▸ **RECORDS FOR PROCESSING**:
== Segment start ==

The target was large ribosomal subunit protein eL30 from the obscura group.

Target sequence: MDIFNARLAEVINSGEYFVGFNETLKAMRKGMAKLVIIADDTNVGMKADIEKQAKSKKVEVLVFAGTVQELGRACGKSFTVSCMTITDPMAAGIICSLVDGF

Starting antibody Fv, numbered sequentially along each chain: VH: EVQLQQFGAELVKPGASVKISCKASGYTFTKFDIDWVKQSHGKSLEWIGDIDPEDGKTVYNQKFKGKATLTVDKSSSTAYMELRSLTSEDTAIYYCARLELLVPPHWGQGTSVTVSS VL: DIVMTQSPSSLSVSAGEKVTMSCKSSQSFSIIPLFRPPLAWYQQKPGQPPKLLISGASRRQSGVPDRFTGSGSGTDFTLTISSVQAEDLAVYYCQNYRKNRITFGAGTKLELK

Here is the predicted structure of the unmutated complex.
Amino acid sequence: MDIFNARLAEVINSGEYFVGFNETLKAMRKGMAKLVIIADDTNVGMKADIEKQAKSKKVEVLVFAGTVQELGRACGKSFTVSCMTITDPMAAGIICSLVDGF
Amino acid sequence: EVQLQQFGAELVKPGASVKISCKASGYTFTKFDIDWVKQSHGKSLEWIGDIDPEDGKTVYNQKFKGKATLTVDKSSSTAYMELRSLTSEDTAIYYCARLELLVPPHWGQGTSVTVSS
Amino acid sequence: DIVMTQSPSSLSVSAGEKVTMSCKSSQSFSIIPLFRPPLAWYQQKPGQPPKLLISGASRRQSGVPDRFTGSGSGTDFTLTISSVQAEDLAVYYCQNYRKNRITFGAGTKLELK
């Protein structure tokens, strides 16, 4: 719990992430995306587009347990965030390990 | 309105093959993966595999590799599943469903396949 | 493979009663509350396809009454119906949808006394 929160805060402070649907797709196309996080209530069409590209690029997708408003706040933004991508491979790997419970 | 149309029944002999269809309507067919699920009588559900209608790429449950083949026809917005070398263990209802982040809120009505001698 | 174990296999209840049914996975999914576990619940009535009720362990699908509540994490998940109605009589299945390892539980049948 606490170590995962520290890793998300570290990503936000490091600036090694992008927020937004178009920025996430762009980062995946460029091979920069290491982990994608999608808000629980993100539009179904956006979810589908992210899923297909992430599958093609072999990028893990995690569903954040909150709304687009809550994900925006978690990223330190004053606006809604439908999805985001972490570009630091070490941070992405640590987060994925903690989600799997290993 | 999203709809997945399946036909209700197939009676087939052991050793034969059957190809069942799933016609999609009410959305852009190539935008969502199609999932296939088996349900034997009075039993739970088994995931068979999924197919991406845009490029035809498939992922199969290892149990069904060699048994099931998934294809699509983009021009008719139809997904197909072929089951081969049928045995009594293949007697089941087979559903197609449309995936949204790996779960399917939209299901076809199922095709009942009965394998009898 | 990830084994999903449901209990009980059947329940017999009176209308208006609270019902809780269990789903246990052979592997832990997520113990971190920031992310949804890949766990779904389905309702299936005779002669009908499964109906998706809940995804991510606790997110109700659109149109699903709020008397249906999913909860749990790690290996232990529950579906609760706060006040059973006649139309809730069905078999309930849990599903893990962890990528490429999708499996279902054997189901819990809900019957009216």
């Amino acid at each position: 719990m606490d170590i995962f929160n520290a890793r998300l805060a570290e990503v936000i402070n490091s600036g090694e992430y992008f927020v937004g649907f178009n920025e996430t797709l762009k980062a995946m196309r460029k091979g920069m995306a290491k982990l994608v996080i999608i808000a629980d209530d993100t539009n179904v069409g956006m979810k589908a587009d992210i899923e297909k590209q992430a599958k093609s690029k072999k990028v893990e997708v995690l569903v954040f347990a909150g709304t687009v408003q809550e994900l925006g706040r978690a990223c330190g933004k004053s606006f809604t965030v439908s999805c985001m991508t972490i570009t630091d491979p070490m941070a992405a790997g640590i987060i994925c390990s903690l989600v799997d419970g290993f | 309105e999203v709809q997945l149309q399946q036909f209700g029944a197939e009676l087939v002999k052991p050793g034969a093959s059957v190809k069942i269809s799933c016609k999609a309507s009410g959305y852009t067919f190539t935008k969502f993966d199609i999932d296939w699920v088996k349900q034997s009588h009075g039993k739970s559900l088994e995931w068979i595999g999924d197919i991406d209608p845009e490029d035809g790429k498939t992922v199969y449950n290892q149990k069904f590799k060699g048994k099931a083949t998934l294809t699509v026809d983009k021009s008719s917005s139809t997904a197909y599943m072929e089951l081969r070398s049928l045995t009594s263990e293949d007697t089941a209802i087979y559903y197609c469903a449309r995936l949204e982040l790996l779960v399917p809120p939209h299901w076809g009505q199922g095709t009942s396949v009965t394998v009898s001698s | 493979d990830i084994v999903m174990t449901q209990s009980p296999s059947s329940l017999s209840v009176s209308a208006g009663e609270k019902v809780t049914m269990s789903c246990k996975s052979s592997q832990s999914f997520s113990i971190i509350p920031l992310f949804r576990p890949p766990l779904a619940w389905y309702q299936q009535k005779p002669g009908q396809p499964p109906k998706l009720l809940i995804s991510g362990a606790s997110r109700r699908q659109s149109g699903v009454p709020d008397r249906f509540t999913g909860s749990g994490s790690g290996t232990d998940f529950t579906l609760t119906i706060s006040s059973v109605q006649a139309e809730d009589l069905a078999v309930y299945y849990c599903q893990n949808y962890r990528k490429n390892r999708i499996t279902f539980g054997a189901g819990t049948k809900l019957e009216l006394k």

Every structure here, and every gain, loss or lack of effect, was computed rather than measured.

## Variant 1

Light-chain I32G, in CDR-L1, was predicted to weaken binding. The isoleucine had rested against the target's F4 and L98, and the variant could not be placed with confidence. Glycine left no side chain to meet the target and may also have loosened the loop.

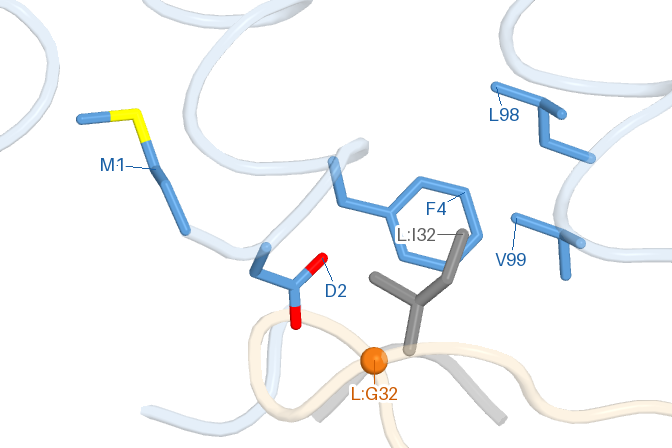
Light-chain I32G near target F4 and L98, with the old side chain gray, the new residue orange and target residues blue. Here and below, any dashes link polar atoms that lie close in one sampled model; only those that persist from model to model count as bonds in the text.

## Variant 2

== Segment end ==

▸ **WORK TO COMPLETE**: Your answer must be an exact transcription of every entry, minus the pictures.

▸ **WRITTEN ANSWER**:
The target was large ribosomal subunit protein eL30 from the obscura group.

Target sequence: MDIFNARLAEVINSGEYFVGFNETLKAMRKGMAKLVIIADDTNVGMKADIEKQAKSKKVEVLVFAGTVQELGRACGKSFTVSCMTITDPMAAGIICSLVDGF

Starting antibody Fv, numbered sequentially along each chain: VH: EVQLQQFGAELVKPGASVKISCKASGYTFTKFDIDWVKQSHGKSLEWIGDIDPEDGKTVYNQKFKGKATLTVDKSSSTAYMELRSLTSEDTAIYYCARLELLVPPHWGQGTSVTVSS VL: DIVMTQSPSSLSVSAGEKVTMSCKSSQSFSIIPLFRPPLAWYQQKPGQPPKLLISGASRRQSGVPDRFTGSGSGTDFTLTISSVQAEDLAVYYCQNYRKNRITFGAGTKLELK

Here is the predicted structure of the unmutated complex.
Amino acid sequence: MDIFNARLAEVINSGEYFVGFNETLKAMRKGMAKLVIIADDTNVGMKADIEKQAKSKKVEVLVFAGTVQELGRACGKSFTVSCMTITDPMAAGIICSLVDGF
Amino acid sequence: EVQLQQFGAELVKPGASVKISCKASGYTFTKFDIDWVKQSHGKSLEWIGDIDPEDGKTVYNQKFKGKATLTVDKSSSTAYMELRSLTSEDTAIYYCARLELLVPPHWGQGTSVTVSS
Amino acid sequence: DIVMTQSPSSLSVSAGEKVTMSCKSSQSFSIIPLFRPPLAWYQQKPGQPPKLLISGASRRQSGVPDRFTGSGSGTDFTLTISSVQAEDLAVYYCQNYRKNRITFGAGTKLELK
């Protein structure tokens, strides 16, 4: 719990992430995306587009347990965030390990 | 309105093959993966595999590799599943469903396949 | 493979009663509350396809009454119906949808006394 929160805060402070649907797709196309996080209530069409590209690029997708408003706040933004991508491979790997419970 | 149309029944002999269809309507067919699920009588559900209608790429449950083949026809917005070398263990209802982040809120009505001698 | 174990296999209840049914996975999914576990619940009535009720362990699908509540994490998940109605009589299945390892539980049948 606490170590995962520290890793998300570290990503936000490091600036090694992008927020937004178009920025996430762009980062995946460029091979920069290491982990994608999608808000629980993100539009179904956006979810589908992210899923297909992430599958093609072999990028893990995690569903954040909150709304687009809550994900925006978690990223330190004053606006809604439908999805985001972490570009630091070490941070992405640590987060994925903690989600799997290993 | 999203709809997945399946036909209700197939009676087939052991050793034969059957190809069942799933016609999609009410959305852009190539935008969502199609999932296939088996349900034997009075039993739970088994995931068979999924197919991406845009490029035809498939992922199969290892149990069904060699048994099931998934294809699509983009021009008719139809997904197909072929089951081969049928045995009594293949007697089941087979559903197609449309995936949204790996779960399917939209299901076809199922095709009942009965394998009898 | 990830084994999903449901209990009980059947329940017999009176209308208006609270019902809780269990789903246990052979592997832990997520113990971190920031992310949804890949766990779904389905309702299936005779002669009908499964109906998706809940995804991510606790997110109700659109149109699903709020008397249906999913909860749990790690290996232990529950579906609760706060006040059973006649139309809730069905078999309930849990599903893990962890990528490429999708499996279902054997189901819990809900019957009216």
């Amino acid at each position: 719990m606490d170590i995962f929160n520290a890793r998300l805060a570290e990503v936000i402070n490091s600036g090694e992430y992008f927020v937004g649907f178009n920025e996430t797709l762009k980062a995946m196309r460029k091979g920069m995306a290491k982990l994608v996080i999608i808000a629980d209530d993100t539009n179904v069409g956006m979810k589908a587009d992210i899923e297909k590209q992430a599958k093609s690029k072999k990028v893990e997708v995690l569903v954040f347990a909150g709304t687009v408003q809550e994900l925006g706040r978690a990223c330190g933004k004053s606006f809604t965030v439908s999805c985001m991508t972490i570009t630091d491979p070490m941070a992405a790997g640590i987060i994925c390990s903690l989600v799997d419970g290993f | 309105e999203v709809q997945l149309q399946q036909f209700g029944a197939e009676l087939v002999k052991p050793g034969a093959s059957v190809k069942i269809s799933c016609k999609a309507s009410g959305y852009t067919f190539t935008k969502f993966d199609i999932d296939w699920v088996k349900q034997s009588h009075g039993k739970s559900l088994e995931w068979i595999g999924d197919i991406d209608p845009e490029d035809g790429k498939t992922v199969y449950n290892q149990k069904f590799k060699g048994k099931a083949t998934l294809t699509v026809d983009k021009s008719s917005s139809t997904a197909y599943m072929e089951l081969r070398s049928l045995t009594s263990e293949d007697t089941a209802i087979y559903y197609c469903a449309r995936l949204e982040l790996l779960v399917p809120p939209h299901w076809g009505q199922g095709t009942s396949v009965t394998v009898s001698s | 493979d990830i084994v999903m174990t449901q209990s009980p296999s059947s329940l017999s209840v009176s209308a208006g009663e609270k019902v809780t049914m269990s789903c246990k996975s052979s592997q832990s999914f997520s113990i971190i509350p920031l992310f949804r576990p890949p766990l779904a619940w389905y309702q299936q009535k005779p002669g009908q396809p499964p109906k998706l009720l809940i995804s991510g362990a606790s997110r109700r699908q659109s149109g699903v009454p709020d008397r249906f509540t999913g909860s749990g994490s790690g290996t232990d998940f529950t579906l609760t119906i706060s006040s059973v109605q006649a139309e809730d009589l069905a078999v309930y299945y849990c599903q893990n949808y962890r990528k490429n390892r999708i499996t279902f539980g054997a189901g819990t049948k809900l019957e009216l006394k």

Every structure here, and every gain, loss or lack of effect, was computed rather than measured.

## Variant 1

Light-chain I32G, in CDR-L1, was predicted to weaken binding. The isoleucine had rested against the target's F4 and L98, and the variant could not be placed with confidence. Glycine left no side chain to meet the target and may also have loosened the loop.

Light-chain I32G near target F4 and L98, with the old side chain gray, the new residue orange and target residues blue. Here and below, any dashes link polar atoms that lie close in one sampled model; only those that persist from model to model count as bonds in the text.

## Variant 2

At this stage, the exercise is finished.